Task brief: Among the records below, find each line containing the word "near" and copy it.

Dataset records:
######

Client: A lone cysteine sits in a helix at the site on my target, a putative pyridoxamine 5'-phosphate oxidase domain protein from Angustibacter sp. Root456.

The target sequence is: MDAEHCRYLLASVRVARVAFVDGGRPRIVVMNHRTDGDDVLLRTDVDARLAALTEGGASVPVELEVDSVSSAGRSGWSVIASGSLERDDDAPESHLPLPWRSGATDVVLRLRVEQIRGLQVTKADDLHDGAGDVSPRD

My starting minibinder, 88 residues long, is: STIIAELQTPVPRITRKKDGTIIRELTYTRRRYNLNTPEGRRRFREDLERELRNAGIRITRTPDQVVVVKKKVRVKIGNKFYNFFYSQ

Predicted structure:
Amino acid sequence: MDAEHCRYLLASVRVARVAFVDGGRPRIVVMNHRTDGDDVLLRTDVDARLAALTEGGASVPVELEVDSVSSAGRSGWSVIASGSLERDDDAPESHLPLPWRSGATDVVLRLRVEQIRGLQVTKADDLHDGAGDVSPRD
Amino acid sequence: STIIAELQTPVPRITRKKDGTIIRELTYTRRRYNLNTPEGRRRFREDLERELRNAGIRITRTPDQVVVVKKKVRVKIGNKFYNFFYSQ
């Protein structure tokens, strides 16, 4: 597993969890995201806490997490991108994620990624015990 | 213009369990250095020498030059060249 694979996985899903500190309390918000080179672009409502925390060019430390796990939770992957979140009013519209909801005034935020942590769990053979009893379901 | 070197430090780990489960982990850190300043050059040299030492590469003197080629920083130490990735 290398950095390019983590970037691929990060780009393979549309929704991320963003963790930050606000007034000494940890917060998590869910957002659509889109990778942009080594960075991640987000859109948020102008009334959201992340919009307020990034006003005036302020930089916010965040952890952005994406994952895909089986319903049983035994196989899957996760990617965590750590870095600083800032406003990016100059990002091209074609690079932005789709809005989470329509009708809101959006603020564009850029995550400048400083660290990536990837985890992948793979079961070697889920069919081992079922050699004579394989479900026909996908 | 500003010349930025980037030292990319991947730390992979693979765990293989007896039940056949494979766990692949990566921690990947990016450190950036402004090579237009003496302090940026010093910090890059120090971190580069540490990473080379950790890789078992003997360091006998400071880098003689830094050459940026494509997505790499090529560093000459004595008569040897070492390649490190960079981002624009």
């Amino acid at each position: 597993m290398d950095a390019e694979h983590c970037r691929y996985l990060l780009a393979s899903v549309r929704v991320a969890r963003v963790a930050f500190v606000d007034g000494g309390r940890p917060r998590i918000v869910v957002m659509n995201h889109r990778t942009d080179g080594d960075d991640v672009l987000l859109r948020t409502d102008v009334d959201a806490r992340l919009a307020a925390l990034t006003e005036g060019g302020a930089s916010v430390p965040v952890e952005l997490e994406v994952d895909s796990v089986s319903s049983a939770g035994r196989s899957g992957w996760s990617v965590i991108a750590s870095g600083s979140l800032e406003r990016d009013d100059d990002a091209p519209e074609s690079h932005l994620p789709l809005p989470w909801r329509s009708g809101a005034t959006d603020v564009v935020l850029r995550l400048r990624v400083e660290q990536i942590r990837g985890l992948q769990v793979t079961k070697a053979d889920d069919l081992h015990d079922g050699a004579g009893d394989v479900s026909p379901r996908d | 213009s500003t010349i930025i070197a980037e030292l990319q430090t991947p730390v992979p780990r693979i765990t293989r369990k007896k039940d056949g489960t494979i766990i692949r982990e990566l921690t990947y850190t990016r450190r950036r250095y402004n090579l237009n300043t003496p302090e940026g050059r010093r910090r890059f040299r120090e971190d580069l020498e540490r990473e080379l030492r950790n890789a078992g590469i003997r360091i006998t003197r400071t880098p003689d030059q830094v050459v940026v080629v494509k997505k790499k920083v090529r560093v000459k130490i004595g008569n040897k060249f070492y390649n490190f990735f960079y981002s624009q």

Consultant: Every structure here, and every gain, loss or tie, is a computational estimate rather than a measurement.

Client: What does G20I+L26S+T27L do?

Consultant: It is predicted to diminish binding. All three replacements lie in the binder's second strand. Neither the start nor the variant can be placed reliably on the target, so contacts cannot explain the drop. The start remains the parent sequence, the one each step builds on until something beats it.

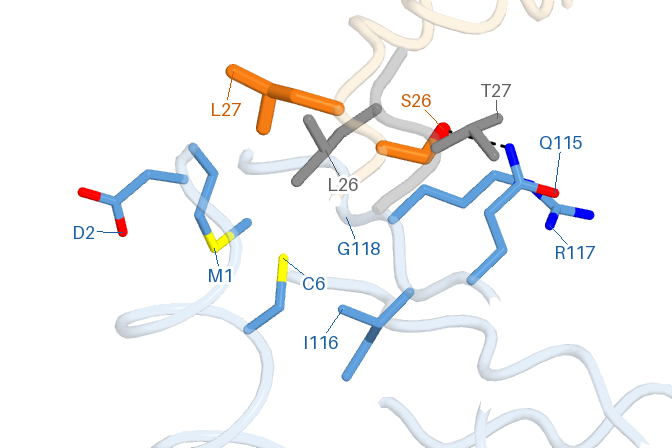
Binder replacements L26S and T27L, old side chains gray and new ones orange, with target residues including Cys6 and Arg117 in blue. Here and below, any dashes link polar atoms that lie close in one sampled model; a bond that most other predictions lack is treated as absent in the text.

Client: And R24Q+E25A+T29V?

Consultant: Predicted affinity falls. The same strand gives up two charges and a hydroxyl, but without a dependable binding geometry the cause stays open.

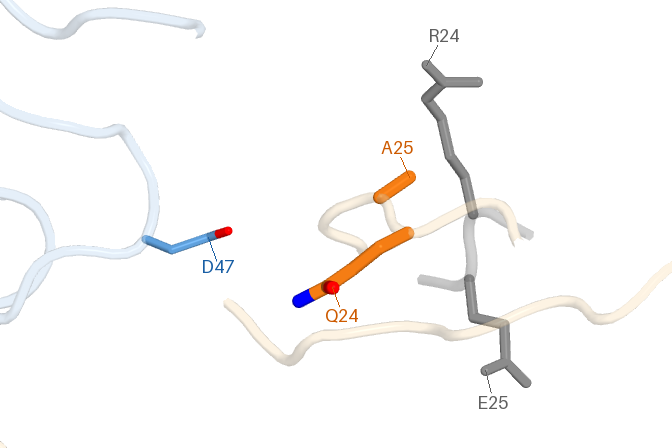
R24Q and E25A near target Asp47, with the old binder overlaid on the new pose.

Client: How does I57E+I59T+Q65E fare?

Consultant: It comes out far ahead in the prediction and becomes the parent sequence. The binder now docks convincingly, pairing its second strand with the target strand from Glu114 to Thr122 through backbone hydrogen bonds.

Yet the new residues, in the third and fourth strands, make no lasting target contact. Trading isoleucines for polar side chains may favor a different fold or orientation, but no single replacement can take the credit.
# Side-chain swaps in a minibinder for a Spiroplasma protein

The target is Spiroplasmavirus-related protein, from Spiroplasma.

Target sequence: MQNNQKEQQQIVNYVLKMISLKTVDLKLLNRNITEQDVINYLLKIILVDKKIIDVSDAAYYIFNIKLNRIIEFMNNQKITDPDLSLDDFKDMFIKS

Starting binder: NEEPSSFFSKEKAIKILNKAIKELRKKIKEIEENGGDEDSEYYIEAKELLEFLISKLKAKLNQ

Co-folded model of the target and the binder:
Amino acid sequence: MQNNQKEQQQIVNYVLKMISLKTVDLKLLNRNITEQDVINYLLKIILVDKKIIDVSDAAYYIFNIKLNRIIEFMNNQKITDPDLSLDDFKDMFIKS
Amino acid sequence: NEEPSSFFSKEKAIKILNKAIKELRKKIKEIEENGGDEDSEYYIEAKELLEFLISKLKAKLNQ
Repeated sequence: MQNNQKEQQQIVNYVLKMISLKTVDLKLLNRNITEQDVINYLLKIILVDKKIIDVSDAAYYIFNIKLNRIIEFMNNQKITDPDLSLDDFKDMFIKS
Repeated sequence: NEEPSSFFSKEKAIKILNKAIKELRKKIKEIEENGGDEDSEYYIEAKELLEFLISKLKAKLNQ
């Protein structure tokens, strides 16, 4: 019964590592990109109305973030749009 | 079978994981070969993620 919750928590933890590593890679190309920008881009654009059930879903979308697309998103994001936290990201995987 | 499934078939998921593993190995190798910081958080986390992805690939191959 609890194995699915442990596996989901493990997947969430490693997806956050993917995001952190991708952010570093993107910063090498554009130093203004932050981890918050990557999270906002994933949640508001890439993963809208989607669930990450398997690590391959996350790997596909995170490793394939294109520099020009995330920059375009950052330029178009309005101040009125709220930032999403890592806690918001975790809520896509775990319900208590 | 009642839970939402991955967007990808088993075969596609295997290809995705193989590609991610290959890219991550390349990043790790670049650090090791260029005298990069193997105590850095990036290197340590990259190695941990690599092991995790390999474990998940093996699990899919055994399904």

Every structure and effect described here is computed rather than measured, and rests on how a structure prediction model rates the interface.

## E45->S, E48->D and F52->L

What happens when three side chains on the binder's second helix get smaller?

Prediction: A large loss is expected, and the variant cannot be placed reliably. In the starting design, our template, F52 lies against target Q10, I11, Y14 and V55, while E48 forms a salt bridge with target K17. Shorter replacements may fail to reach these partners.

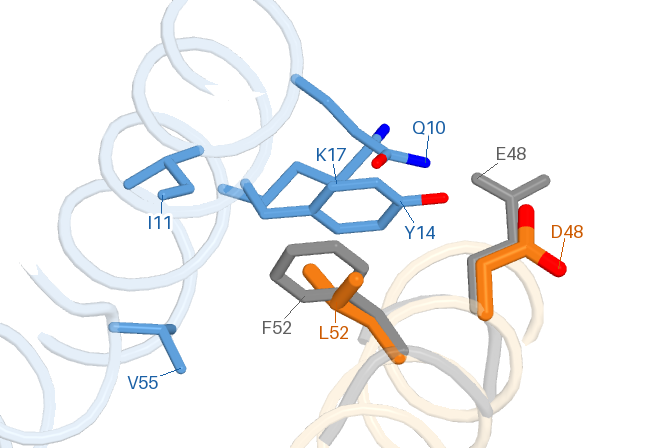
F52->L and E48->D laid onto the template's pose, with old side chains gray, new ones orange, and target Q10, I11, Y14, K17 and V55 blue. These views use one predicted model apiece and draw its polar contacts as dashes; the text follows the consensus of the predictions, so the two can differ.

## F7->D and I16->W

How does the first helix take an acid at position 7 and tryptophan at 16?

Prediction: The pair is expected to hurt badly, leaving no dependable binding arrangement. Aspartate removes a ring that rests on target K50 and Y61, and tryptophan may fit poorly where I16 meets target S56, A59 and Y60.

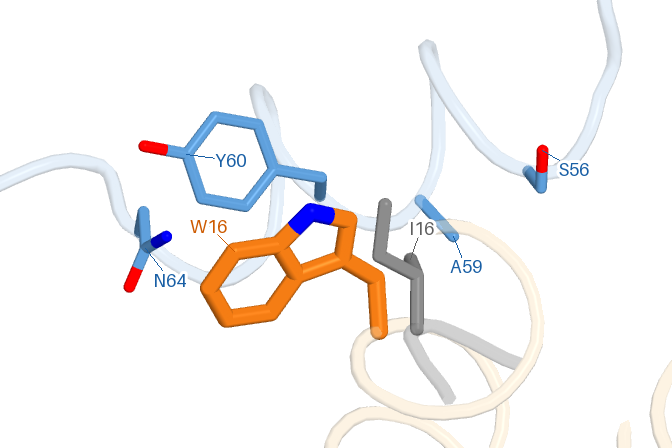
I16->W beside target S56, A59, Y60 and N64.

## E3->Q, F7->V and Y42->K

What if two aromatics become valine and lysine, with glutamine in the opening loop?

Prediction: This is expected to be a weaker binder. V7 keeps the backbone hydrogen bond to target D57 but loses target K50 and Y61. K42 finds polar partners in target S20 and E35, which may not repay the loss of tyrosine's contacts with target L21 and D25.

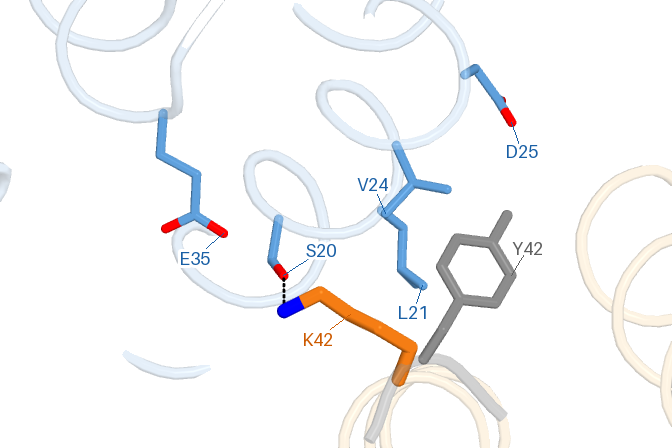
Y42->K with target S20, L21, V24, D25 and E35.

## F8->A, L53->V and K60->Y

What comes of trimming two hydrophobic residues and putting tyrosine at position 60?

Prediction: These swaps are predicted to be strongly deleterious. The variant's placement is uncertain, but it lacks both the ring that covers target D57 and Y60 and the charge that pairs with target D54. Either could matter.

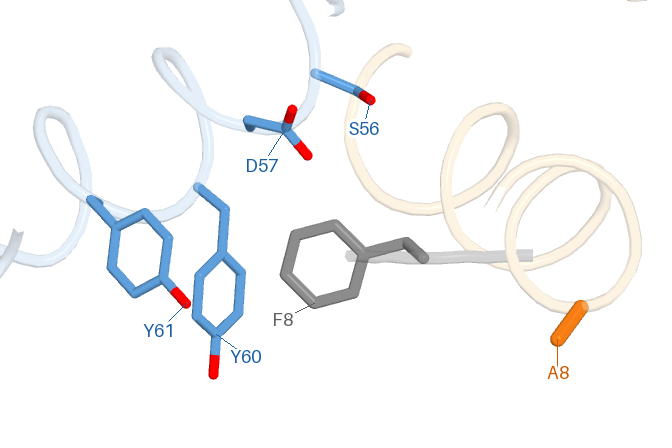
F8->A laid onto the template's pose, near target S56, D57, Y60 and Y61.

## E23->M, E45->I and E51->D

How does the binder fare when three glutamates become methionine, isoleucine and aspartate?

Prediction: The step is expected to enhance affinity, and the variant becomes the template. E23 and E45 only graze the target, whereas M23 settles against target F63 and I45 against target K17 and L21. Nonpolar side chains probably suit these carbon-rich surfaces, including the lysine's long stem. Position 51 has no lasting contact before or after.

######

Response area:
R24Q and E25A near target Asp47, with the old binder overlaid on the new pose.
F8->A laid onto the template's pose, near target S56, D57, Y60 and Y61.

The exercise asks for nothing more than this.